Let’s just add a nice helper to make the usage more readable:
template <typename F>
struct delete_if {
[[no_unique_address]] F f;
constexpr delete_if(F f) : f(std::move(f)) { }
template <typename... Args>
requires std::invocable<F const&, Args...>
auto operator()(Args&&...) -> deleted_t;
};
delete_if just wraps any callable and turns it into something that our first_of implementation will understand as wanting to propagate deletion. Its call operator doesn’t need a function body because it’s never actually going to be invoked anyway. The advantage of this helper (as you will see shortly) is that the callable doesn’t need a body either.
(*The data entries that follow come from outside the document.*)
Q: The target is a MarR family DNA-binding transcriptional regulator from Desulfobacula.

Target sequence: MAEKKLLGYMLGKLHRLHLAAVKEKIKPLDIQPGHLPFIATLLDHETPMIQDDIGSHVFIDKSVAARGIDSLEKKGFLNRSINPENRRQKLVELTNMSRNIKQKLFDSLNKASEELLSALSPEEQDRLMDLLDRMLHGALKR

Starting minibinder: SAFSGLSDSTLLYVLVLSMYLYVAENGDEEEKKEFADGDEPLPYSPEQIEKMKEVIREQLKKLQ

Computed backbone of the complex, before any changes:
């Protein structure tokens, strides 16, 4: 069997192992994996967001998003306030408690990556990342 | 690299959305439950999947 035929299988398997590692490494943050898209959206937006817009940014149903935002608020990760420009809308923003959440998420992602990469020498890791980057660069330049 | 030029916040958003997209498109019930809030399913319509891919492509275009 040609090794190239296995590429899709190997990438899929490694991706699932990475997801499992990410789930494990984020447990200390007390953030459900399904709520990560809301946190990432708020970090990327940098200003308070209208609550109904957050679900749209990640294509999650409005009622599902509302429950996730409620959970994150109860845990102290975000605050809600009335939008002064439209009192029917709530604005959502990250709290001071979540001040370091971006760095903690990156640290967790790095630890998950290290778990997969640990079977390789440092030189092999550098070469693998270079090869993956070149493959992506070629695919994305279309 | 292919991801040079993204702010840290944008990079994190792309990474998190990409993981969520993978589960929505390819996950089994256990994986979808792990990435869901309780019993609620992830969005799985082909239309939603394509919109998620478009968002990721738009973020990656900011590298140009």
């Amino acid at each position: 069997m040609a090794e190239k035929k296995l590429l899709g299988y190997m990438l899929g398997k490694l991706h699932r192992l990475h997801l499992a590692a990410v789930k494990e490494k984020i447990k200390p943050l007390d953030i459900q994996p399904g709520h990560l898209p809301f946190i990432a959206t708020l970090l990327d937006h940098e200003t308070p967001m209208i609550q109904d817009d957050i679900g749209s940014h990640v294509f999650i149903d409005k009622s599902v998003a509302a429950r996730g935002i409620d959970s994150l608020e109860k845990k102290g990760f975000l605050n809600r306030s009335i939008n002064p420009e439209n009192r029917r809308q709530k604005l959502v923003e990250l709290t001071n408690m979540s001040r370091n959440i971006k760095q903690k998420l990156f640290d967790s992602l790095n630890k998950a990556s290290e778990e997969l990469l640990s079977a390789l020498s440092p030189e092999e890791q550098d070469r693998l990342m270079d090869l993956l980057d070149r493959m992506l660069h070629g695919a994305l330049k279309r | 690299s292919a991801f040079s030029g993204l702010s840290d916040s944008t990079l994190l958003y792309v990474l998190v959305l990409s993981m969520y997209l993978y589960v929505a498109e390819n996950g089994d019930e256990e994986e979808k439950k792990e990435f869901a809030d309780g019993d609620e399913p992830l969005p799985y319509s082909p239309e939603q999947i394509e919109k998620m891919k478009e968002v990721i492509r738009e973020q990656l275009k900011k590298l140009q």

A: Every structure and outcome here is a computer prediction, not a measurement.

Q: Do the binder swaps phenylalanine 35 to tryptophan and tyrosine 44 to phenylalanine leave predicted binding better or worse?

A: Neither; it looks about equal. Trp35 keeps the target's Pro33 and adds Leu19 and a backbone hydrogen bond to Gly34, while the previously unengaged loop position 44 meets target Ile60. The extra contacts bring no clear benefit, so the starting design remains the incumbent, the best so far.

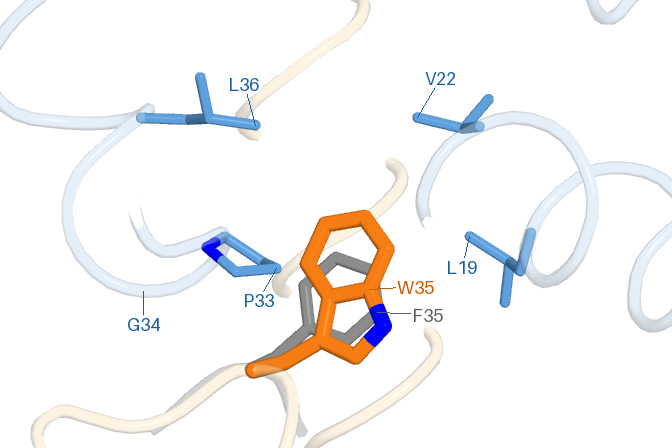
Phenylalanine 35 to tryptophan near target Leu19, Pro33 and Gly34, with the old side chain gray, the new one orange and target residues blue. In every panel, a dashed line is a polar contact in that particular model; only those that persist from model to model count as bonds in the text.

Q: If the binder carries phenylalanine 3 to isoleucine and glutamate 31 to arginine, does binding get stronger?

Putting it altogether, we get the following complete and correct implementation of ranges::begin with my new intended specification:
namespace impl {
template <typename T> void begin(T&&) = delete;
template <typename T> void begin(std::initializer_list<T>&&) = delete;
template <typename T>
concept decays_to_iterator = std::input_or_output_iterator<
std::decay_t<T>>;
template <typename T>
concept rvalue = std::is_rvalue_reference_v<T&&>;
inline constexpr auto fn = first_of(
// 1. reject rvalues
delete_if([](rvalue auto&&){}),
// 2. array case
[]<typename T, size_t N>(T (&arr)[N]) noexcept
{
return arr;
},
// 3. member case
[](auto& rng)
noexcept(noexcept(rng.begin()))
requires decays_to_iterator<
decltype(rng.begin())>
{
return rng.begin();
},
// 4. non-member case
[](auto& rng)
noexcept(noexcept(begin(rng)))
requires decays_to_iterator<
decltype(begin(rng))>
{
return begin(rng);
}
);
}
inline constexpr auto begin = impl::fn;
Personally, I really like reading this implementation because it’s just linear, directly follows the spec, and is just correct by construction. You don’t have to mess around with overload sets trying to ensure that one comes before the other. Or rather, you do - but in only a very narrow scope within the implementation of first_of itself. This solution is, in my opinion, just a lot easier to reason about than an approach that relies on having multiple operator()s.